İbn-i Hafif hazretleri buyurdu ki:
“Akıllı olan insan, önce i’tikâdını düzeltir ve Rabbine ulaşmaya hazırlanır. Niyetini hâlis yapar, işlerini temiz kılar. İbâdetini güzel yapar ve âhiret azığı toplar. Kendisinin başıboş yaratılmadığını bilir...”
“Sâlih bir insana en zararlı şey, nefsine kolaylık göstermesidir.”
“Takvâ, seni Allahü teâlâdan uzaklaştıran her şeyden uzaklaşmandır.”
“Tevekkül; olan şey ile yetinmek ve olmayan şeye râzı olmaktır.”
“Îmân, Allahü teâlânın gayba âit bildirdiği bütün şeyleri, kalbin tasdîk etmesidir.”
“Riyâzet, nefsi hizmetle kırıp, Allahü teâlâya ibâdette gevşeklik göstermesine mâni olmaktır.”
“Kul, ancak dünyâdan yüz çevirmekle Allahü teâlâya ulaşır.”

“RENGİN NİYE DEĞİŞTİ?”
İbn-i Hafif bir gün şöyle bir hadise anlattı: 
“Horasanlı bir genç, hacılara yoldaşlık ediyordu. Şirâz’a geldiği zaman hasta oldu. Yanımızda sâlih bir zât ile hanımı vardı. O genci, bakmaları için onların evine gönderdim. O zât, bir gün ansızın geldi. Rengi değişmiş idi.
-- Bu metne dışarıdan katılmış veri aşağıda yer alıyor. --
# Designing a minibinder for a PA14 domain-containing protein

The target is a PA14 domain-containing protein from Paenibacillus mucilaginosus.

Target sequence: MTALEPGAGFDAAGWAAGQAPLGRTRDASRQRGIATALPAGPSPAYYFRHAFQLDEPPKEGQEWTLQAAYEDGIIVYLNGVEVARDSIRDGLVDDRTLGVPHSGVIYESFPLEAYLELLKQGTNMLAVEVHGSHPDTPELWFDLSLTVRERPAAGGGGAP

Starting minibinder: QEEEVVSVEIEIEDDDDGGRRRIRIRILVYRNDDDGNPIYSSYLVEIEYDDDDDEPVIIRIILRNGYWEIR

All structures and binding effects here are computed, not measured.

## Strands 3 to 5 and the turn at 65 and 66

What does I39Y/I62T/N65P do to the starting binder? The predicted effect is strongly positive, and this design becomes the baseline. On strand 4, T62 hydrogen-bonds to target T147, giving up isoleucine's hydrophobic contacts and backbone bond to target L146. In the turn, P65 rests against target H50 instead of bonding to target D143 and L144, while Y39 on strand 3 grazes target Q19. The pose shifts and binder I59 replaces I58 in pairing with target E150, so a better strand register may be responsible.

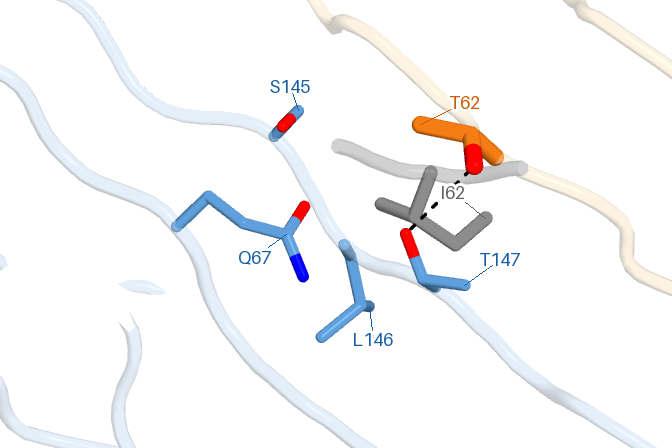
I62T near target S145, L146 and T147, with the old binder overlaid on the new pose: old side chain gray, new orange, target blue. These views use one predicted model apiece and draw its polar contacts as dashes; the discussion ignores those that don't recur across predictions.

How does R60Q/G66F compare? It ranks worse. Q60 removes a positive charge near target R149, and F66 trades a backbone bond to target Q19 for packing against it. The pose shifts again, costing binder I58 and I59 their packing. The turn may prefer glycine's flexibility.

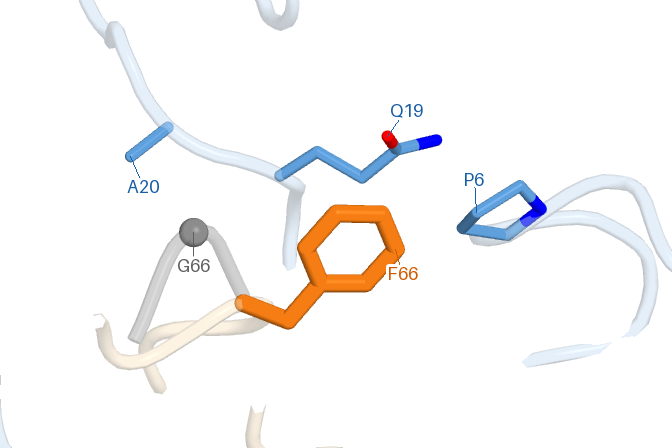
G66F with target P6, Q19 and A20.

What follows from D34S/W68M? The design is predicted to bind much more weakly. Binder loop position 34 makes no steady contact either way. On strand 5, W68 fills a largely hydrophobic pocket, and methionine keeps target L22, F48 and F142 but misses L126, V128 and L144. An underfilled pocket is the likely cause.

Bana “Allahü teâlâ ecrini yükseltsin. O genç vefât etti” deyince, ben ona, “Senin rengin niye böyle değişti?” diye sordum. “Genç dün gece bize, benim yanımdan ayrılmayınız. Bu gece benim işim tamamdır” dedi. Ben de evde bulunan yakınıma “Gecenin ilk yarısı sen başında bekle, gecenin ikinci yarısı ben bekleyeyim” dedim. Nöbet sırası bana geldiğinde seher vaktine kadar gencin durumunu kontrol ettim. Bir ara uyuya kalmışım. Aniden bir ses, “Uyuyor musun? Halbuki Allahü teâlâ senin evine, akıl almaz şeyler göndermiştir” dedi. Titreyerek uyandım. Evimde birtakım sesler ve muazzam nûrânî bir aydınlık vardı. O genç, son nefesini vermek üzere idi. Elini ayağını uzattım. Genç rûhunu teslim etti” diye anlattı. Bunun üzerine o zâta “Bunları kimseye söyleme” dedim ve sonra techîz ve defin işleriyle uğraştık.”